- [HOW TO COMPLETE THIS TASK]:
Please reproduce the listing word for word. Pictures stay out.

- [RECORDS FOR THE EXERCISE]:

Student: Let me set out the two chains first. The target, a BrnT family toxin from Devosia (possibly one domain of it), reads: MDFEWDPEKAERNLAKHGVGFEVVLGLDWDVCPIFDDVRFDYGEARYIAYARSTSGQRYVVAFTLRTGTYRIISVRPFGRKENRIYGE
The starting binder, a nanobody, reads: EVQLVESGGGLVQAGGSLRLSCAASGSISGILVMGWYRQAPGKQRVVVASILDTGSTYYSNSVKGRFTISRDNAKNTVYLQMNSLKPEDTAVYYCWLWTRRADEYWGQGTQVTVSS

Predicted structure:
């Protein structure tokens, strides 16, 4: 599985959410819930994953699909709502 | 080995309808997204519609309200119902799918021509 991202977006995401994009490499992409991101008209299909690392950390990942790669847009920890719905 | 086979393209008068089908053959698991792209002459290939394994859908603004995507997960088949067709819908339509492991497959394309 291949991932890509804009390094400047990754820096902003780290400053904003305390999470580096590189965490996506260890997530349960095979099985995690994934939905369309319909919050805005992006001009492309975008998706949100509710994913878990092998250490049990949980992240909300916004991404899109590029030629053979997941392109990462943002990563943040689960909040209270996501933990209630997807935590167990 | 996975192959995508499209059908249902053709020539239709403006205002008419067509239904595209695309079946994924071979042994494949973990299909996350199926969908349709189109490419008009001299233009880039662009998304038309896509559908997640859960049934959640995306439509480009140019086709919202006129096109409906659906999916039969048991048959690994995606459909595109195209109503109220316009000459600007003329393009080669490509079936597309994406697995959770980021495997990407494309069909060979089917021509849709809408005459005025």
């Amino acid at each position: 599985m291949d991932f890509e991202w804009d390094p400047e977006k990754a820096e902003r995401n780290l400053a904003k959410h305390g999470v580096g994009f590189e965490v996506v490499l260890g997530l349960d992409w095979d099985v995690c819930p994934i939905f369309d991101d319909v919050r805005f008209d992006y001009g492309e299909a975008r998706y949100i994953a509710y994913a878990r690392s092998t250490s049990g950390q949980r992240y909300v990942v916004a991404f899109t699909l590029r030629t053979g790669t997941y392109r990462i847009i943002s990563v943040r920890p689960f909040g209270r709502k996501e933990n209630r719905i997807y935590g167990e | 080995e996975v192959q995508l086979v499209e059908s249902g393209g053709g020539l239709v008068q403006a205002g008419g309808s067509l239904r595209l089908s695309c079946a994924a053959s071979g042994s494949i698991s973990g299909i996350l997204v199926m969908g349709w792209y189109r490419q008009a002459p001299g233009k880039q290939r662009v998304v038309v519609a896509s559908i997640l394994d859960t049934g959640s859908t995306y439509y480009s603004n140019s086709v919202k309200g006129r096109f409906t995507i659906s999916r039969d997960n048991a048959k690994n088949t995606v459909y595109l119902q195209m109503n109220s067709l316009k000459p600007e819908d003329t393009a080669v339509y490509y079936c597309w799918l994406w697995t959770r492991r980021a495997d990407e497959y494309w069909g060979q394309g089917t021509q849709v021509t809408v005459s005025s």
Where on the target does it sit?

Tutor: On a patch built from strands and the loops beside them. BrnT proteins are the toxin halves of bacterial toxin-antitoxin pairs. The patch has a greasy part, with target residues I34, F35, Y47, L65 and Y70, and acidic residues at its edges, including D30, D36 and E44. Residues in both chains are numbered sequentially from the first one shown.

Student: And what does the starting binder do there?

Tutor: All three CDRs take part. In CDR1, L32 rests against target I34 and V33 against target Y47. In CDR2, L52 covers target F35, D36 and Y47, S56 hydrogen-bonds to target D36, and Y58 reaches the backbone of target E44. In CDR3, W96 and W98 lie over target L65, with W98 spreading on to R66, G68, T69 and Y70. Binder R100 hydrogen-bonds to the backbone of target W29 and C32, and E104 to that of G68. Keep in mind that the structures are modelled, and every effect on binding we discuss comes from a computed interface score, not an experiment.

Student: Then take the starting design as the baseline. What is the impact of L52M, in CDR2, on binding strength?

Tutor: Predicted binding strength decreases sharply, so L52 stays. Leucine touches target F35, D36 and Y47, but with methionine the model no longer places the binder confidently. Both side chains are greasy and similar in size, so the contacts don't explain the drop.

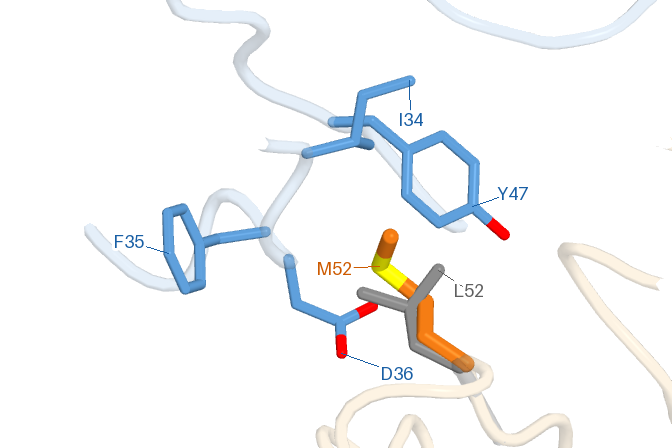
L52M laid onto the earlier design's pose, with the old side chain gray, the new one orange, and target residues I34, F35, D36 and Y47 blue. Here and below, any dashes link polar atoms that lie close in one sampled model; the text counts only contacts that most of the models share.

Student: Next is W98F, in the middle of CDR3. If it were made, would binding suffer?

- [ANSWER TO THE EXERCISE]:
Student: Let me set out the two chains first. The target, a BrnT family toxin from Devosia (possibly one domain of it), reads: MDFEWDPEKAERNLAKHGVGFEVVLGLDWDVCPIFDDVRFDYGEARYIAYARSTSGQRYVVAFTLRTGTYRIISVRPFGRKENRIYGE
The starting binder, a nanobody, reads: EVQLVESGGGLVQAGGSLRLSCAASGSISGILVMGWYRQAPGKQRVVVASILDTGSTYYSNSVKGRFTISRDNAKNTVYLQMNSLKPEDTAVYYCWLWTRRADEYWGQGTQVTVSS

Predicted structure:
């Protein structure tokens, strides 16, 4: 599985959410819930994953699909709502 | 080995309808997204519609309200119902799918021509 991202977006995401994009490499992409991101008209299909690392950390990942790669847009920890719905 | 086979393209008068089908053959698991792209002459290939394994859908603004995507997960088949067709819908339509492991497959394309 291949991932890509804009390094400047990754820096902003780290400053904003305390999470580096590189965490996506260890997530349960095979099985995690994934939905369309319909919050805005992006001009492309975008998706949100509710994913878990092998250490049990949980992240909300916004991404899109590029030629053979997941392109990462943002990563943040689960909040209270996501933990209630997807935590167990 | 996975192959995508499209059908249902053709020539239709403006205002008419067509239904595209695309079946994924071979042994494949973990299909996350199926969908349709189109490419008009001299233009880039662009998304038309896509559908997640859960049934959640995306439509480009140019086709919202006129096109409906659906999916039969048991048959690994995606459909595109195209109503109220316009000459600007003329393009080669490509079936597309994406697995959770980021495997990407494309069909060979089917021509849709809408005459005025």
């Amino acid at each position: 599985m291949d991932f890509e991202w804009d390094p400047e977006k990754a820096e902003r995401n780290l400053a904003k959410h305390g999470v580096g994009f590189e965490v996506v490499l260890g997530l349960d992409w095979d099985v995690c819930p994934i939905f369309d991101d319909v919050r805005f008209d992006y001009g492309e299909a975008r998706y949100i994953a509710y994913a878990r690392s092998t250490s049990g950390q949980r992240y909300v990942v916004a991404f899109t699909l590029r030629t053979g790669t997941y392109r990462i847009i943002s990563v943040r920890p689960f909040g209270r709502k996501e933990n209630r719905i997807y935590g167990e | 080995e996975v192959q995508l086979v499209e059908s249902g393209g053709g020539l239709v008068q403006a205002g008419g309808s067509l239904r595209l089908s695309c079946a994924a053959s071979g042994s494949i698991s973990g299909i996350l997204v199926m969908g349709w792209y189109r490419q008009a002459p001299g233009k880039q290939r662009v998304v038309v519609a896509s559908i997640l394994d859960t049934g959640s859908t995306y439509y480009s603004n140019s086709v919202k309200g006129r096109f409906t995507i659906s999916r039969d997960n048991a048959k690994n088949t995606v459909y595109l119902q195209m109503n109220s067709l316009k000459p600007e819908d003329t393009a080669v339509y490509y079936c597309w799918l994406w697995t959770r492991r980021a495997d990407e497959y494309w069909g060979q394309g089917t021509q849709v021509t809408v005459s005025s």
Where on the target does it sit?

Tutor: On a patch built from strands and the loops beside them. BrnT proteins are the toxin halves of bacterial toxin-antitoxin pairs. The patch has a greasy part, with target residues I34, F35, Y47, L65 and Y70, and acidic residues at its edges, including D30, D36 and E44. Residues in both chains are numbered sequentially from the first one shown.

Student: And what does the starting binder do there?

Tutor: All three CDRs take part. In CDR1, L32 rests against target I34 and V33 against target Y47. In CDR2, L52 covers target F35, D36 and Y47, S56 hydrogen-bonds to target D36, and Y58 reaches the backbone of target E44. In CDR3, W96 and W98 lie over target L65, with W98 spreading on to R66, G68, T69 and Y70. Binder R100 hydrogen-bonds to the backbone of target W29 and C32, and E104 to that of G68. Keep in mind that the structures are modelled, and every effect on binding we discuss comes from a computed interface score, not an experiment.

Student: Then take the starting design as the baseline. What is the impact of L52M, in CDR2, on binding strength?

Tutor: Predicted binding strength decreases sharply, so L52 stays. Leucine touches target F35, D36 and Y47, but with methionine the model no longer places the binder confidently. Both side chains are greasy and similar in size, so the contacts don't explain the drop.

L52M laid onto the earlier design's pose, with the old side chain gray, the new one orange, and target residues I34, F35, D36 and Y47 blue. Here and below, any dashes link polar atoms that lie close in one sampled model; the text counts only contacts that most of the models share.

Student: Next is W98F, in the middle of CDR3. If it were made, would binding suffer?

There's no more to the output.